Chemical Engineering Seminar
Siddharth Dey is an Assistant Professor in the Department of Chemical Engineering, Biological Engineering and Neuroscience Research Institute at the University of California, Santa Barbara. He received his Ph.D. from the University of California, Berkeley in 2012 working with Professor David Schaffer and Professor Adam Arkin. Thereafter, he conducted post-doctoral research in Professor Alexander van Oudenaarden's group at the Hubrecht Institute, The Netherlands. Dr. Dey then moved to the University of California, Santa Barbara in 2017 to start his independent research group. Dr. Dey’s lab is funded by NIH R01 grants from NICHD and NHGRI that support their work developing multiomics single-cell sequencing technologies to study how variability in the epigenome regulates gene expression heterogeneity and cell fate decisions during early mammalian development.

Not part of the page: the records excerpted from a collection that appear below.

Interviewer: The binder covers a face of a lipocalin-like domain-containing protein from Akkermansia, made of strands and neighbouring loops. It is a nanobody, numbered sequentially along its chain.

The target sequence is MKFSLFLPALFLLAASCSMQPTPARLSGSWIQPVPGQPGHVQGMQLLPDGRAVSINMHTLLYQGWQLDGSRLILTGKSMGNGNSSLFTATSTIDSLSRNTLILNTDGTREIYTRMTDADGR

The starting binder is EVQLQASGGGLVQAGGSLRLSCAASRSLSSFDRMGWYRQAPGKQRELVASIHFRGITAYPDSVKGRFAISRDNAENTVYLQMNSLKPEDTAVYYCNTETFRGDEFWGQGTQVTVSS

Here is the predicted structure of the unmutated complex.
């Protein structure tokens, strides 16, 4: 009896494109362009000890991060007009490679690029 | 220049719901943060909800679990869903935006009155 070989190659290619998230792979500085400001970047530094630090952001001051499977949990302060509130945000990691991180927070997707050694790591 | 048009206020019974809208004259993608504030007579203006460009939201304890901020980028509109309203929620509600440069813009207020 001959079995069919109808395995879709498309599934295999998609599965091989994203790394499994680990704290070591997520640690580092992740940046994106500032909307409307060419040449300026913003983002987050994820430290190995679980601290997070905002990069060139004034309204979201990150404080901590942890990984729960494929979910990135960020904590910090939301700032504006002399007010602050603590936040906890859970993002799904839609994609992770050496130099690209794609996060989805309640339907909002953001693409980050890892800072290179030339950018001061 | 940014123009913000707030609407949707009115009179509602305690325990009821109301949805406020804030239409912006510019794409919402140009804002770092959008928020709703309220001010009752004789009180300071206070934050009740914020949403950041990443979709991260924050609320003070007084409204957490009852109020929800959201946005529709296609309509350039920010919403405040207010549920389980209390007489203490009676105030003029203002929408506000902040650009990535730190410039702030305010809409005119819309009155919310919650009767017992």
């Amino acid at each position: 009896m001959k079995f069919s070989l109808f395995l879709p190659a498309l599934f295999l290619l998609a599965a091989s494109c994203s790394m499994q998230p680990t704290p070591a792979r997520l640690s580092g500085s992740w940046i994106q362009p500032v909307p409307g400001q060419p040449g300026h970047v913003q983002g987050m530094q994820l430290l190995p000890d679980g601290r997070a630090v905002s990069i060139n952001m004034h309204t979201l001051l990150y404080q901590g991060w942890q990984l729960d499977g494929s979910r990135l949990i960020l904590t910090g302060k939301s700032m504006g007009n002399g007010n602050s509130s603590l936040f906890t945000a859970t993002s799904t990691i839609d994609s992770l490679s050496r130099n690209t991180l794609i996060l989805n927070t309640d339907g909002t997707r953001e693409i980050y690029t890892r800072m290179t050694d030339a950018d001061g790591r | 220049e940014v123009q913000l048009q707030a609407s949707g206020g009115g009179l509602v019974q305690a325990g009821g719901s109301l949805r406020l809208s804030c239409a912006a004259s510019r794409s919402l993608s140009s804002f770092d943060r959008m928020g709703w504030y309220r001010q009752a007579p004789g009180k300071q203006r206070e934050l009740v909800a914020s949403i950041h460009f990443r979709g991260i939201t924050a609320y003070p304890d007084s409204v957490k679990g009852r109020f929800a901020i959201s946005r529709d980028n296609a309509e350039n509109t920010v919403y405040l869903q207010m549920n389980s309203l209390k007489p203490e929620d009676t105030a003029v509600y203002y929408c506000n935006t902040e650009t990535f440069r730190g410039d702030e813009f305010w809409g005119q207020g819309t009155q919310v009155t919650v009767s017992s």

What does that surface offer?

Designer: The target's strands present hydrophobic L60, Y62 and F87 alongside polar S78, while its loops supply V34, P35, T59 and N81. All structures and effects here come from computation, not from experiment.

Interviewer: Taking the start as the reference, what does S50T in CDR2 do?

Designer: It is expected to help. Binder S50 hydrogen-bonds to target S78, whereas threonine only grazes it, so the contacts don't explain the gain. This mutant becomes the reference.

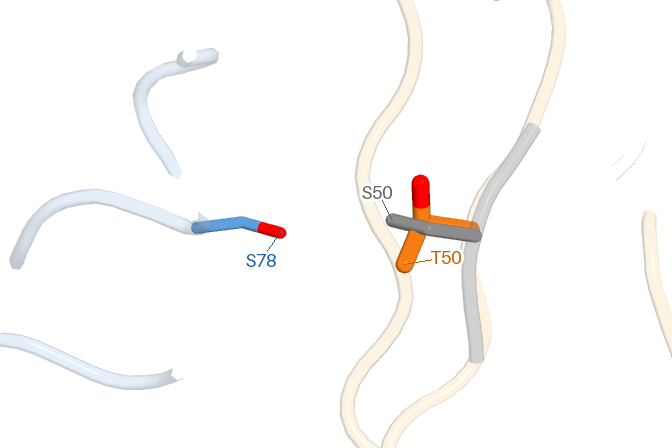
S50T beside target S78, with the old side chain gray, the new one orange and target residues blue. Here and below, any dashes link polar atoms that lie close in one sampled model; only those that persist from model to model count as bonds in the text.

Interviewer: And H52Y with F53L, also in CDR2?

Dr. Dey’s work has been published at several leading journals, including Nature Biotechnology, Nature Communications, Nature Protocols, Cell Reports Methods, Stem Cell Reports, Cell, Molecular Systems Biology, and PLOS Biology. For his recent accomplishments, Dr. Dey has received the Shu Chien Early Career Jury Prize and has been invited to present the Potter Lecture at the Cincinnati Children’s Hospital Medical Center for his contributions to technology development in biosciences.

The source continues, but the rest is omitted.